In 2021-2022, “the Court relied on this conservative bloc to revisit long-established case law” and “it seems ready to continue (…) without restraint”, according to David Cole, legal director of the powerful organization ACLU Civil Rights Advocate.

In June, the Supreme Court overturned the ruling that had guaranteed American women’s right to abortion for nearly 50 years, sanctified the right to bear arms, reinforced the place of religion in the public sphere and limited the powers of the public. environmental protection agency. His decisions plunged the left into disarray but delighted conservative circles, who for years denounced the “judicial militancy” of the Court, which had become the arbiter of major social debates.

Positive discrimination “in the crosshairs”

Ilya Shapiro, expert at the Manhattan Conservative Institute, believes that the Court is in the process of correcting “the excesses” of the 1970s. For him, the judgment which in 1978 defined the legal framework for discrimination positive in universities is the next “in the sights of the Court”.

On October 31, the high court will devote a hearing to the selection mechanisms in place at the prestigious Harvard University and the public university of North Carolina. These institutions, like many others, take into account ethnic criteria to ensure student diversity and correct the under-representation of young blacks and Hispanics resulting from the racist and segregationist past of the United States.

The electoral map in question

These policies, sometimes described as “reverse racism”, have always been the subject of challenges on the right but so far, the appeals have always failed. The Supreme Court itself has twice ruled that universities can take into account certain racial criteria provided that they are aimed solely at ensuring the diversity of the student population.

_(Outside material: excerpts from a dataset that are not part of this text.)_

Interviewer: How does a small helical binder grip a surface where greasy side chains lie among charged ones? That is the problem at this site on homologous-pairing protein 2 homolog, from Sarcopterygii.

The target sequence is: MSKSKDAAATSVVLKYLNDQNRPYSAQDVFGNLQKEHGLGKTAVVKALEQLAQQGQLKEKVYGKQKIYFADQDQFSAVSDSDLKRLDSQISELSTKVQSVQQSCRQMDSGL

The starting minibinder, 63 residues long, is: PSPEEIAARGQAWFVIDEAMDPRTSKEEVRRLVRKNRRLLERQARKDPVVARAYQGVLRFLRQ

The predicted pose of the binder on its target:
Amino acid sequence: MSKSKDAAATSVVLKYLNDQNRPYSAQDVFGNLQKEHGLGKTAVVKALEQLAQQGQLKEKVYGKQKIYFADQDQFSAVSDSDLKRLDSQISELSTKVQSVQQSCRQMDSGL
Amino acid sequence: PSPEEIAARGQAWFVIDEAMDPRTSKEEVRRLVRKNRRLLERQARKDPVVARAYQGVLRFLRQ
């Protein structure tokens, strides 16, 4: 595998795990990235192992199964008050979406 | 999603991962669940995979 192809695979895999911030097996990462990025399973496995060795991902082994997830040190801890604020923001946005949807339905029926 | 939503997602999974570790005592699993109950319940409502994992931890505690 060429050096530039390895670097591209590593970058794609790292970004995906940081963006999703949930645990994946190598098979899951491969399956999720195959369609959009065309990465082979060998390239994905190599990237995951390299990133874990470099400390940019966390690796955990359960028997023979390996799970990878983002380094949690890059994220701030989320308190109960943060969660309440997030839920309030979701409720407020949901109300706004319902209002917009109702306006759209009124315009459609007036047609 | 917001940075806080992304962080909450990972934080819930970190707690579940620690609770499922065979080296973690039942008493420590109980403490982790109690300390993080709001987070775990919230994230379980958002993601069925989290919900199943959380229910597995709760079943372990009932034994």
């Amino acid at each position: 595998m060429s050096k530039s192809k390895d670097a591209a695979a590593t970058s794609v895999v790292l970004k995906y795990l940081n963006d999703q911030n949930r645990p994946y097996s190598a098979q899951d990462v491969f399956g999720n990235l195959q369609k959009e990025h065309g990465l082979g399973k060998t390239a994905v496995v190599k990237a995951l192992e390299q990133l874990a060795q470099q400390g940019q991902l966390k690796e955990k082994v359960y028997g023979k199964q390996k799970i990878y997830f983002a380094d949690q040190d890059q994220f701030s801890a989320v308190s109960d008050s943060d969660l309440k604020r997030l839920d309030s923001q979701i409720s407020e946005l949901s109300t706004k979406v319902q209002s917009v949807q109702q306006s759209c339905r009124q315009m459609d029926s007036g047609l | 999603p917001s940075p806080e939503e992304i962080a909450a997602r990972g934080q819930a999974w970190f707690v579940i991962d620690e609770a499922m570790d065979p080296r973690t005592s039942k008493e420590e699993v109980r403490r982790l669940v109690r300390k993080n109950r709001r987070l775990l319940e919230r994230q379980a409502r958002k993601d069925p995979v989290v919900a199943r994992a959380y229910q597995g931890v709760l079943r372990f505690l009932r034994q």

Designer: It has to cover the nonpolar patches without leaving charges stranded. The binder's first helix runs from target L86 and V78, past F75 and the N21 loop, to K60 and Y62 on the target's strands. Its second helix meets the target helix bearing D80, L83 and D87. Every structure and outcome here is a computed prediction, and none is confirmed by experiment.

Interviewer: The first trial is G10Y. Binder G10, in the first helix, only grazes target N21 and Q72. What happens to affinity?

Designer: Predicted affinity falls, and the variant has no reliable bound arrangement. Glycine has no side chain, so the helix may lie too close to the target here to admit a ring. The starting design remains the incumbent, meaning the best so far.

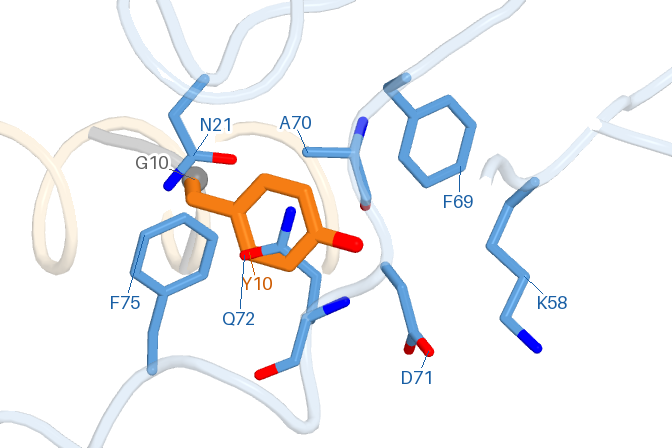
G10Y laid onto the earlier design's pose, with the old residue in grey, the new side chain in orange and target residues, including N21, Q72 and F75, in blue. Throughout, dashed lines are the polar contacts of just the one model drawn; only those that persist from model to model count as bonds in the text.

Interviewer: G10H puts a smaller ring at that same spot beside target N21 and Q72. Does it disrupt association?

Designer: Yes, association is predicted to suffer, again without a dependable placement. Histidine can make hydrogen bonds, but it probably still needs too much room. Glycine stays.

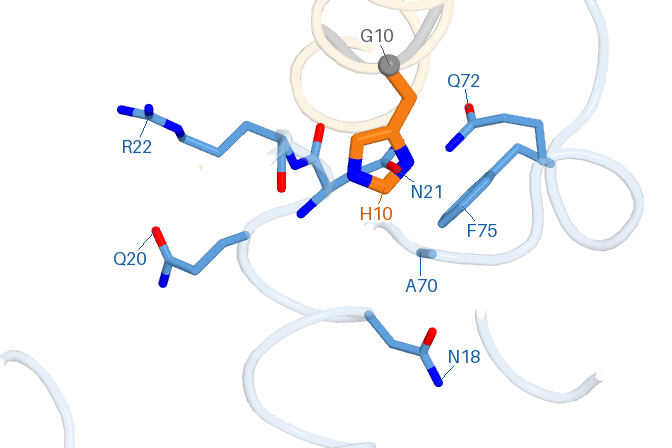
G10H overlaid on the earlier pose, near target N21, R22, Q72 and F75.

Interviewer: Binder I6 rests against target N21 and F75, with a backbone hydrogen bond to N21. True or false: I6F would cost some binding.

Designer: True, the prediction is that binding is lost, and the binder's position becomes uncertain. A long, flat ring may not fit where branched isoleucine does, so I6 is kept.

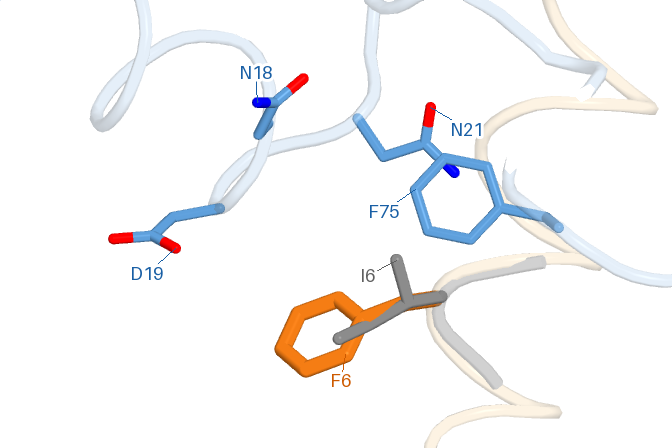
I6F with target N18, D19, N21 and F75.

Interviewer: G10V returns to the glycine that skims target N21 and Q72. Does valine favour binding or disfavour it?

She now seems ready to back down. In another case, linked to an electoral map in the state of Alabama on the menu on Tuesday, she could unravel a section of the emblematic law of 1965 which put an end to the segregationist rules limiting the right to vote for African-Americans. in the south.

“Major consequences for democracy”

This “civil rights law” provides for the possibility of grouping black voters in a constituency to ensure that they have a few representatives. But it is illegal to concentrate them too much to diminish the weight of their vote. The stakes are high in a country where black voters overwhelmingly vote for Democrats, while white voters are more likely to support Republicans.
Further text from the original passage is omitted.